Le PALIKA reconnaît avoir mené plus de 30 réunions d’explication en dix mois. Il affirme disposer d’un retour du terrain. Pourtant, aucun élément ne montre aujourd’hui un mouvement capable d’élargir son audience. La dynamique n’est plus là. La base existe, solide, mais minoritaire.
Le parti appelle aussi à « sortir des guéguerres internes », notamment avec l’UC-FLNKS, qui ne l’a pas épargné ces derniers mois. Une manière de dire, sans le dire, que l’unité indépendantiste n’est plus qu’apparente. Dans un camp où chaque composante prétend incarner la stratégie légitime, la cohérence est devenue rare.
Surtout, le PALIKA confirme qu’il partage l’appel de l’État et des acteurs politiques au retour du FLNKS à la table des discussions. Une position étonnante de la part d’un parti qui, tout en parlant d’intérêt général, continue de défendre une trajectoire dont la majorité du pays ne veut pas.
Entre inquiétudes institutionnelles, calendrier incertain et bataille électorale qui s’annonce décisive
Troisième thème : la mise en œuvre de la stratégie indépendantiste. Le PALIKA évoque ses outils politiques : l’organisation interne, le FNLKS, l’UNI. Des structures en constante recomposition, parfois fragilisées par les conflits de leadership.
Le parti demande une stratégie « claire », estimant que la séquence à venir sera « compliquée ». C’est un euphémisme : la Nouvelle-Calédonie traverse une crise économique, une crise sociale et une crise politique. La France, elle aussi, connaît des turbulences.

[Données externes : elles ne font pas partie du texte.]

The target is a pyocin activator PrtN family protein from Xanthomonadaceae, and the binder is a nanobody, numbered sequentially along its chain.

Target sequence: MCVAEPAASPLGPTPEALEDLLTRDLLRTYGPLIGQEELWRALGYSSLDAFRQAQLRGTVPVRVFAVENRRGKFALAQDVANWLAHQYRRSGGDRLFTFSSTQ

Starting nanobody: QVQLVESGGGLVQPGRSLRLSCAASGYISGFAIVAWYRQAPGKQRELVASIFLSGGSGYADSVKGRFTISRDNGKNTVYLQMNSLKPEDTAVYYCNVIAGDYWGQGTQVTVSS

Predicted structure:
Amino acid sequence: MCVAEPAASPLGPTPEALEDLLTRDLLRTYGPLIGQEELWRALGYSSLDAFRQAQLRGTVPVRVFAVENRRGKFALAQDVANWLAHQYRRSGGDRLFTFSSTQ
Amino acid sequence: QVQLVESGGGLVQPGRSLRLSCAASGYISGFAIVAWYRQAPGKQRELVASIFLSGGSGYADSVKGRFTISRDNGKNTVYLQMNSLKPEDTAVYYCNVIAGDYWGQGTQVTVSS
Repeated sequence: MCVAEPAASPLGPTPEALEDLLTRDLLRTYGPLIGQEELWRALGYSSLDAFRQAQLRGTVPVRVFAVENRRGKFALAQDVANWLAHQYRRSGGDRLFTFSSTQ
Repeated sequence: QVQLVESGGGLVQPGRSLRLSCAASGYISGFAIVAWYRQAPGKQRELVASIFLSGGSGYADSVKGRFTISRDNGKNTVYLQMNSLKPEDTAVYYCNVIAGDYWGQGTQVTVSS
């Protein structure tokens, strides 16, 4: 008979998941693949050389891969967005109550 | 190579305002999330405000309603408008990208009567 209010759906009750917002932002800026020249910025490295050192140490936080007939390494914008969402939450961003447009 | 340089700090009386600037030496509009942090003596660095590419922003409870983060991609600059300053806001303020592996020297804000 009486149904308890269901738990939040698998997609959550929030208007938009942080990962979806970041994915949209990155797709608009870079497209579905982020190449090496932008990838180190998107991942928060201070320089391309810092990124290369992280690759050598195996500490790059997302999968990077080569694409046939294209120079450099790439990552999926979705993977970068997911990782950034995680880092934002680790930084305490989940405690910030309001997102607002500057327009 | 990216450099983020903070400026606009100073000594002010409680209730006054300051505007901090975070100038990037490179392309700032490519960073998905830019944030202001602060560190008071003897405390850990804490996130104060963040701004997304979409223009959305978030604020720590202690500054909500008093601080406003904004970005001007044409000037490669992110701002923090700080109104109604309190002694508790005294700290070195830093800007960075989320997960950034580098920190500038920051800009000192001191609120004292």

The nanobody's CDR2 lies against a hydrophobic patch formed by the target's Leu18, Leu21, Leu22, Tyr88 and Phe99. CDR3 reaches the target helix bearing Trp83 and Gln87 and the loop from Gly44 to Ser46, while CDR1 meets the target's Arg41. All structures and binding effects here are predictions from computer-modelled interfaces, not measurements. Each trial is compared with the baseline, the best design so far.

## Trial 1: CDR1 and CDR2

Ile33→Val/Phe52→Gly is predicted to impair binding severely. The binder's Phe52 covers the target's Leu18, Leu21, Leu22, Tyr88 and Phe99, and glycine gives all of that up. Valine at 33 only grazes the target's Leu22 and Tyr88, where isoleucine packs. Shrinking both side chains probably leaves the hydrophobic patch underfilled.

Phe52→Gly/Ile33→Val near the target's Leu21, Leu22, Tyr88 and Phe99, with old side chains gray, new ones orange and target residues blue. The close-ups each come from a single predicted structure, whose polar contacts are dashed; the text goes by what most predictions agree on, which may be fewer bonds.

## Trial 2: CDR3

Face à ces réalités, le PALIKA reconnaît son inquiétude quant au calendrier du processus de Bougival. Le gouvernement central a pris du retard. Les institutions nationales sont instables. Les textes avancent moins vite que prévu. Une inquiétude légitime, mais révélatrice d’un point essentiel : l’indépendance est aujourd’hui plus loin que jamais.
Le congrès abordera aussi les élections provinciales, désormais prévues en juin 2026. Le parti y voit l’occasion de dérouler sa stratégie, d’affiner son discours et de faire de l’accord de Bougival le socle de sa future campagne.
Mais là encore, la question demeure : comment gagner une élection quand la majorité du pays attend d’abord la sécurité, le développement, l’apaisement, la stabilité institutionnelle ? Autant de priorités que l’indépendantisme peine à incarner.
Et puis, il reste le rapport à la France. Le PALIKA critique, conteste, revendique l’émancipation, mais reconnaît en parallèle que le pays dépend de l’État pour l’avancée institutionnelle, les textes, le calendrier et même la stabilité politique.
Une contradiction que ce 50e congrès, malgré sa solennité et ses slogans, ne pourra pas masquer : la Nouvelle-Calédonie avance quand elle se rassemble, pas lorsqu’elle se divise.
Et à l’heure où le pays a besoin d’ordre, de travail, d’autorité et de résultats, le discours indépendantiste continue d’ignorer une évidence : la majorité des Calédoniens veut rester française, et surtout que l’on s’occupe du concret.